Could you reproduce the lines below from the one with "Co-folded model of" through the one with "16, 4: 499951590459993350990459399909"? Keep both ends and add nothing.

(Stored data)
++++++++++

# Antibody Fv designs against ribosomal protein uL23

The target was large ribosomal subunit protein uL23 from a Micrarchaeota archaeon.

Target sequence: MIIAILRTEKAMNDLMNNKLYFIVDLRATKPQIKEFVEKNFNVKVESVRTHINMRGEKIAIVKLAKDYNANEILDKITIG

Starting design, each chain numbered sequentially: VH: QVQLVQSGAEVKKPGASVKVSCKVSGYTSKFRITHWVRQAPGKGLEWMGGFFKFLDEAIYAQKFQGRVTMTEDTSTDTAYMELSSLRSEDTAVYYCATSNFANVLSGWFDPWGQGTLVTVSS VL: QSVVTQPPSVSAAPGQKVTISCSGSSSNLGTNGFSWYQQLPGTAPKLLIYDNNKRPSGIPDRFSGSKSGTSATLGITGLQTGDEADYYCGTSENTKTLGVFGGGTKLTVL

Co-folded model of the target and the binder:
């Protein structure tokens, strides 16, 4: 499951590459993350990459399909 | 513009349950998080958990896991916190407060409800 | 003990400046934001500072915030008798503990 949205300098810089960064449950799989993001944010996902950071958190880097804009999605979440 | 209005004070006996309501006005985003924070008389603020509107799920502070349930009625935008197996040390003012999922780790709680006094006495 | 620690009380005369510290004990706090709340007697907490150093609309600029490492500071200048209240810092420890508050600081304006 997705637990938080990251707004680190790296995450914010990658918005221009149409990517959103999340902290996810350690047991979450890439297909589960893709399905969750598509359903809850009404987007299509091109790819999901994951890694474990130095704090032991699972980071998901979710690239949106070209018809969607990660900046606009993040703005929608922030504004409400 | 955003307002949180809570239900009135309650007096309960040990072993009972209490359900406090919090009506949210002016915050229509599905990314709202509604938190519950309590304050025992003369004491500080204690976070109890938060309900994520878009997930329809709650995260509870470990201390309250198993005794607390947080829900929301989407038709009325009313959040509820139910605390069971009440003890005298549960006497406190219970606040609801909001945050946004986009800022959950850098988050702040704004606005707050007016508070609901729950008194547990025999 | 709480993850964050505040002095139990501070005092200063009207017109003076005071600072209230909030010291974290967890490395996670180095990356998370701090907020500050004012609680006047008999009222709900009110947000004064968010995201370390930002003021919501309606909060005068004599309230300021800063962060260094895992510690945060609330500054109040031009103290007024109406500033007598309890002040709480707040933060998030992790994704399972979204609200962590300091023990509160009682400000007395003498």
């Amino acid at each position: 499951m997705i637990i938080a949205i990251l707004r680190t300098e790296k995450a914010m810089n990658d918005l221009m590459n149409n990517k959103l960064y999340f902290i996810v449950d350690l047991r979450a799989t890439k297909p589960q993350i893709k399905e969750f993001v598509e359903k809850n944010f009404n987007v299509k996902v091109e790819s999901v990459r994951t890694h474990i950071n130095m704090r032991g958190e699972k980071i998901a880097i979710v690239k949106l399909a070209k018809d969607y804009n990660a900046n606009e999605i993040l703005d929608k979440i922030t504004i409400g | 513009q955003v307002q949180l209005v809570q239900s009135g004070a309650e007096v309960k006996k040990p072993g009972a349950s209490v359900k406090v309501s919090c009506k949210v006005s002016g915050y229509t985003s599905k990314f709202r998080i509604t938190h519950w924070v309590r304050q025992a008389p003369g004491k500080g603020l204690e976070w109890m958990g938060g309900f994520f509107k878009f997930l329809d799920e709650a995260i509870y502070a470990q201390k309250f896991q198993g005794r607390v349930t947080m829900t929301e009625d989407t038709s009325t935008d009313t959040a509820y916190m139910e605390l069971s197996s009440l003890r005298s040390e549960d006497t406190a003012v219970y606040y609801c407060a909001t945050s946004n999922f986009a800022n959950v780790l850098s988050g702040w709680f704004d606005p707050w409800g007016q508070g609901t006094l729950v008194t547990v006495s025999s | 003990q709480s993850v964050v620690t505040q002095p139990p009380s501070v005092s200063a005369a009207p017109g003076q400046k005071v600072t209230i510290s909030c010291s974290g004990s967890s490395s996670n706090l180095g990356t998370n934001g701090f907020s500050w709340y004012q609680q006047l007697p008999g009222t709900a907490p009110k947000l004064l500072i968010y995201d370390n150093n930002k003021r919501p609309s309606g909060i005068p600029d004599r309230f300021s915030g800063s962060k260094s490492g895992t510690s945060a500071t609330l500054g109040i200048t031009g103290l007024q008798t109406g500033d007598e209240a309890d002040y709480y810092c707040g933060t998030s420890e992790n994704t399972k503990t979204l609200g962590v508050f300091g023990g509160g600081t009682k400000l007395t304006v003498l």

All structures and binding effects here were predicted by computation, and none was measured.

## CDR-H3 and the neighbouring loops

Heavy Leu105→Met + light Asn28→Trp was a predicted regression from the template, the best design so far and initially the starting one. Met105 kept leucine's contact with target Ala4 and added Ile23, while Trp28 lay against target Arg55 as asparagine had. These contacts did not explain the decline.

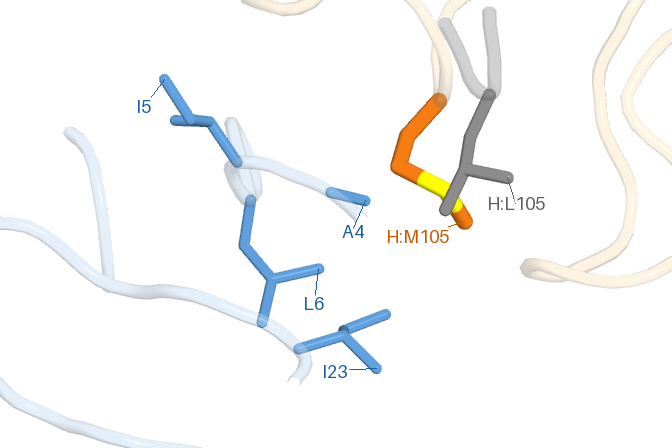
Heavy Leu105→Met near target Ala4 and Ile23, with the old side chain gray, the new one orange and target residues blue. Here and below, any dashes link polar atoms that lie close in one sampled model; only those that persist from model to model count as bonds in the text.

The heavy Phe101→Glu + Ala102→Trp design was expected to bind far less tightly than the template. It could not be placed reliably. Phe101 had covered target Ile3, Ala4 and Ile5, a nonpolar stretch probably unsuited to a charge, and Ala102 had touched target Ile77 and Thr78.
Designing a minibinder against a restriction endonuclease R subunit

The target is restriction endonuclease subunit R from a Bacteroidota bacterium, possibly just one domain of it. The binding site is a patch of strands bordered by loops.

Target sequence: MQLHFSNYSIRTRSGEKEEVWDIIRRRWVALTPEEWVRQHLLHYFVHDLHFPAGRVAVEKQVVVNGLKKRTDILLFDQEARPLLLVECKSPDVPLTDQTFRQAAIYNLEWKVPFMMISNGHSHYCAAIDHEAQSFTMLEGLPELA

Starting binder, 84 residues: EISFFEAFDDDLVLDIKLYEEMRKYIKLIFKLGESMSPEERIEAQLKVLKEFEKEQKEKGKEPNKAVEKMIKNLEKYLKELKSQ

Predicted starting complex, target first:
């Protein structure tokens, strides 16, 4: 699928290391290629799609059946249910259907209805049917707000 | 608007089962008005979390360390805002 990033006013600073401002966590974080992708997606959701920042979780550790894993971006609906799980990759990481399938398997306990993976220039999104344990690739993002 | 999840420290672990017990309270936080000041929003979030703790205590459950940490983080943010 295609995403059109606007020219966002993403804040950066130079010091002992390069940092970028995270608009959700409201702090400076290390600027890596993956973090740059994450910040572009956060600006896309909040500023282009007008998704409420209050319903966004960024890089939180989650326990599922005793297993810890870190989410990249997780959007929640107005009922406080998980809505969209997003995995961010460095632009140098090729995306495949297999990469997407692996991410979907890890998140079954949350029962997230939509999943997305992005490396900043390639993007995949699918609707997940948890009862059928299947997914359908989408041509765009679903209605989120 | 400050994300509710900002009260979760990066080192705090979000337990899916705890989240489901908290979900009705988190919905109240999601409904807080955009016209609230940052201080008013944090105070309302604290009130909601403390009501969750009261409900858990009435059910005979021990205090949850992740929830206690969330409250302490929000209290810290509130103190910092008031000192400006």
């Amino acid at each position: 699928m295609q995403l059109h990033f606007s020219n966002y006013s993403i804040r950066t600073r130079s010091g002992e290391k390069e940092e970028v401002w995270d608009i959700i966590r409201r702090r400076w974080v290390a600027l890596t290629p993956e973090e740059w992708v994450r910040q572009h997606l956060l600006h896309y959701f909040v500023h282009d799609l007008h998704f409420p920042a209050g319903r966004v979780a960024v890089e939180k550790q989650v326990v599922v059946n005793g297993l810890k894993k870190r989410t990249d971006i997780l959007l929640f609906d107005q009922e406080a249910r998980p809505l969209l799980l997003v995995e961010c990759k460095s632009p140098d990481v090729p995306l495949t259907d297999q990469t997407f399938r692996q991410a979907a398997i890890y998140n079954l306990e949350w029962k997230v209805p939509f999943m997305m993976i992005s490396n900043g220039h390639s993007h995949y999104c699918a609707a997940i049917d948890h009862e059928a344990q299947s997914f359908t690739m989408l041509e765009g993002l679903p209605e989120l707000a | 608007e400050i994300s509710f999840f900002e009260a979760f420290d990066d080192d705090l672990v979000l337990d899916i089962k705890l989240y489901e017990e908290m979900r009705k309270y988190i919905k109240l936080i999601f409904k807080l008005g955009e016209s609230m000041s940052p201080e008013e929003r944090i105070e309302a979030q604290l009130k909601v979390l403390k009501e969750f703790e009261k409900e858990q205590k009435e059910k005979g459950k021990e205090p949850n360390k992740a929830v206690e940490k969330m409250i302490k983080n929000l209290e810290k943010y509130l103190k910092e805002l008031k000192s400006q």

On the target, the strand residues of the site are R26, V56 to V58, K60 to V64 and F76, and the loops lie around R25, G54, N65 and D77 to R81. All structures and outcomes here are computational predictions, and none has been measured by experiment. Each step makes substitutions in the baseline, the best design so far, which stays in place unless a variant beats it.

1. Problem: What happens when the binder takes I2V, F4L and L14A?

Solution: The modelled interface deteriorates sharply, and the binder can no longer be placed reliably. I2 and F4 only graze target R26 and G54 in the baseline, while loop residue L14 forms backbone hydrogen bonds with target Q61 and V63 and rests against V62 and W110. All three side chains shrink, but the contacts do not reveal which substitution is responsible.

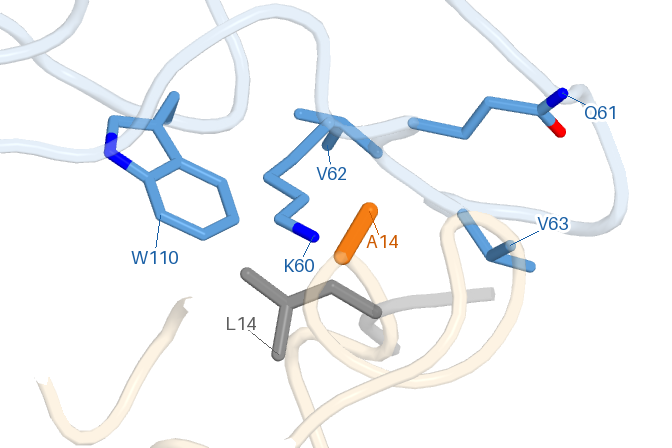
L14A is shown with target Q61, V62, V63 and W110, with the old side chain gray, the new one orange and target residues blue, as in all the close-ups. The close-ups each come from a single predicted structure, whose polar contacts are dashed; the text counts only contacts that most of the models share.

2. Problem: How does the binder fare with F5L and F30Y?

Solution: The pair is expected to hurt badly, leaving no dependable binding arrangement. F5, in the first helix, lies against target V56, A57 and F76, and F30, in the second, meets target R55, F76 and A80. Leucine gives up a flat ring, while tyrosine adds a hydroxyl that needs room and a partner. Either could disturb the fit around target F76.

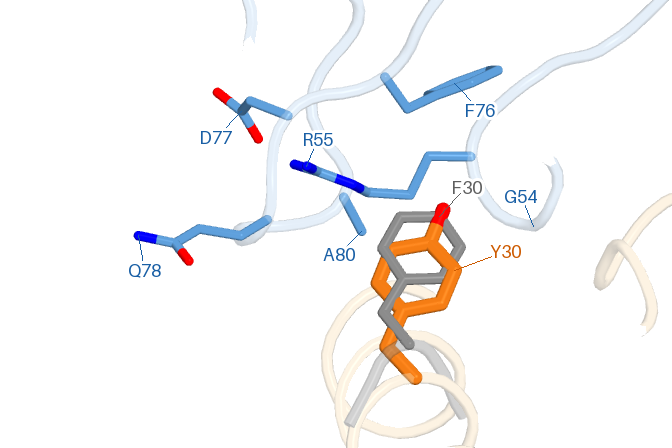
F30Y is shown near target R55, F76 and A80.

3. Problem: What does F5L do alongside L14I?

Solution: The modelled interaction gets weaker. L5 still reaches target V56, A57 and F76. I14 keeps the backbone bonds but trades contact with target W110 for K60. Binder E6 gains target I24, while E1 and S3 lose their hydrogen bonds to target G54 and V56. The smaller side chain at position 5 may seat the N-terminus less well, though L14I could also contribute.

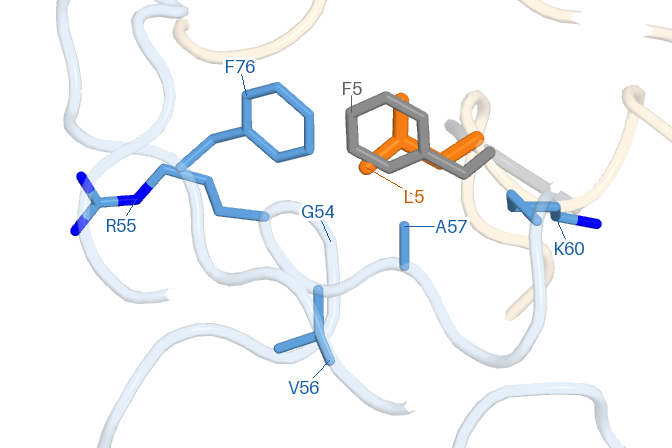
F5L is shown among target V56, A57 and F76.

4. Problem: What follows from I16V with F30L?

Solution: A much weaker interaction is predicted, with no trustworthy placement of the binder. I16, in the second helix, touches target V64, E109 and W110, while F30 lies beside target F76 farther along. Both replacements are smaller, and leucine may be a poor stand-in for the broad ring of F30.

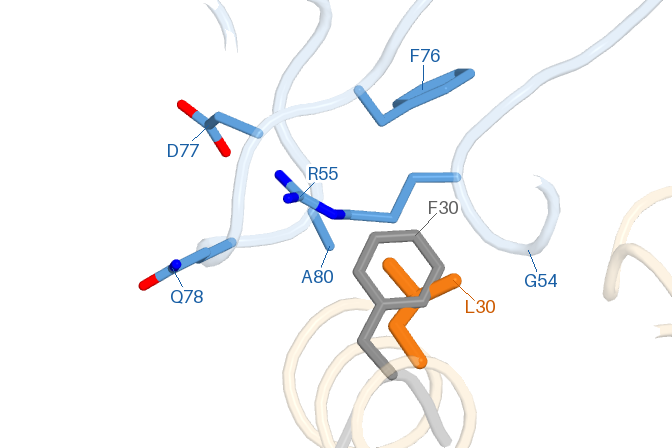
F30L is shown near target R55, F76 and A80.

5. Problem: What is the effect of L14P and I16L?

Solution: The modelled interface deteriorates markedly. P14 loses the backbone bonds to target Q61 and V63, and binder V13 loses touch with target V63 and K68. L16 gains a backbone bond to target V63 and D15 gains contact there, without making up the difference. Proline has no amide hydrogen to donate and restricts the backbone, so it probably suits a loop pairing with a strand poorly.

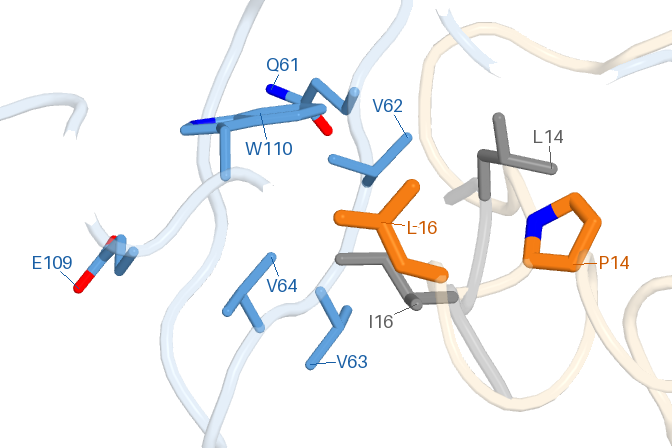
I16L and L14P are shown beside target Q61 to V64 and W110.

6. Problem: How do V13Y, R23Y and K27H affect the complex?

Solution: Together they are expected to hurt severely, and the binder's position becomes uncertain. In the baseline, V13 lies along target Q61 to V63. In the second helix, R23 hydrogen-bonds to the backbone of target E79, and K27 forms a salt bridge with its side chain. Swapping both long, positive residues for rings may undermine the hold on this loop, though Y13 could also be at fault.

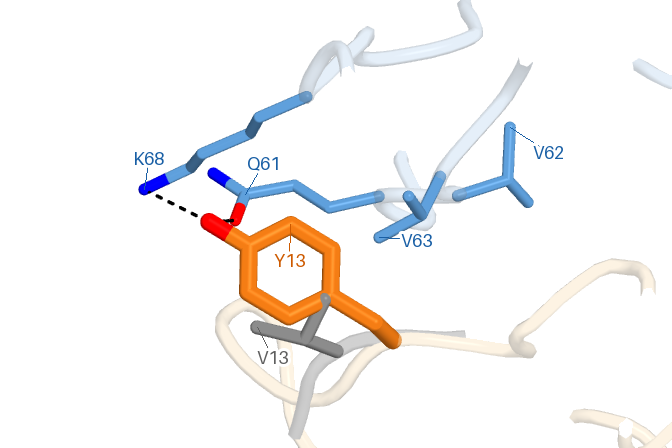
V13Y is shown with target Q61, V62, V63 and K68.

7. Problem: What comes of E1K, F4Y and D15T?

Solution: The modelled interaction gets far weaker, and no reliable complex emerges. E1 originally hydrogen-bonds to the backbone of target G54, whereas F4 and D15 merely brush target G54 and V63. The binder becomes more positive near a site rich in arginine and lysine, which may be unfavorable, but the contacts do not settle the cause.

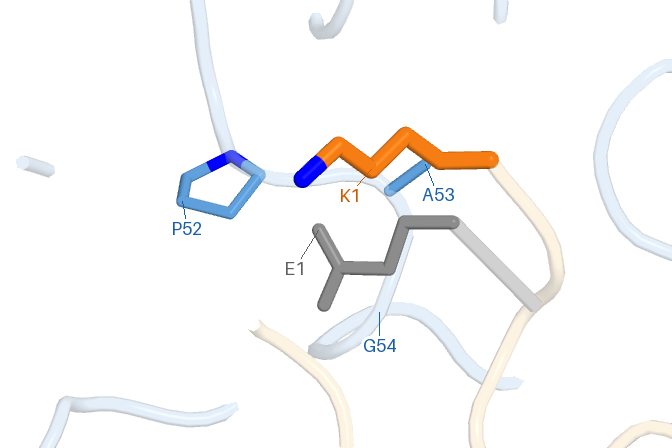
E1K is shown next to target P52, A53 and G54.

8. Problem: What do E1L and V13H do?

++++++++++

◆ ANSWER SECTION:
Co-folded model of the target and the binder:
């Protein structure tokens, strides 16, 4: 499951590459993350990459399909 | 513009349950998080958990896991916190407060409800 | 003990400046934001500072915030008798503990 949205300098810089960064449950799989993001944010996902950071958190880097804009999605979440 | 209005004070006996309501006005985003924070008389603020509107799920502070349930009625935008197996040390003012999922780790709680006094006495 | 620690009380005369510290004990706090709340007697907490150093609309600029490492500071200048209240810092420890508050600081304006 997705637990938080990251707004680190790296995450914010990658918005221009149409990517959103999340902290996810350690047991979450890439297909589960893709399905969750598509359903809850009404987007299509091109790819999901994951890694474990130095704090032991699972980071998901979710690239949106070209018809969607990660900046606009993040703005929608922030504004409400 | 955003307002949180809570239900009135309650007096309960040990072993009972209490359900406090919090009506949210002016915050229509599905990314709202509604938190519950309590304050025992003369004491500080204690976070109890938060309900994520878009997930329809709650995260509870470990201390309250198993005794607390947080829900929301989407038709009325009313959040509820139910605390069971009440003890005298549960006497406190219970606040609801909001945050946004986009800022959950850098988050702040704004606005707050007016508070609901729950008194547990025999 | 709480993850964050505040002095139990501070005092200063009207017109003076005071600072209230909030010291974290967890490395996670180095990356998370701090907020500050004012609680006047008999009222709900009110947000004064968010995201370390930002003021919501309606909060005068004599309230300021800063962060260094895992510690945060609330500054109040031009103290007024109406500033007598309890002040709480707040933060998030992790994704399972979204609200962590300091023990509160009682400000007395003498």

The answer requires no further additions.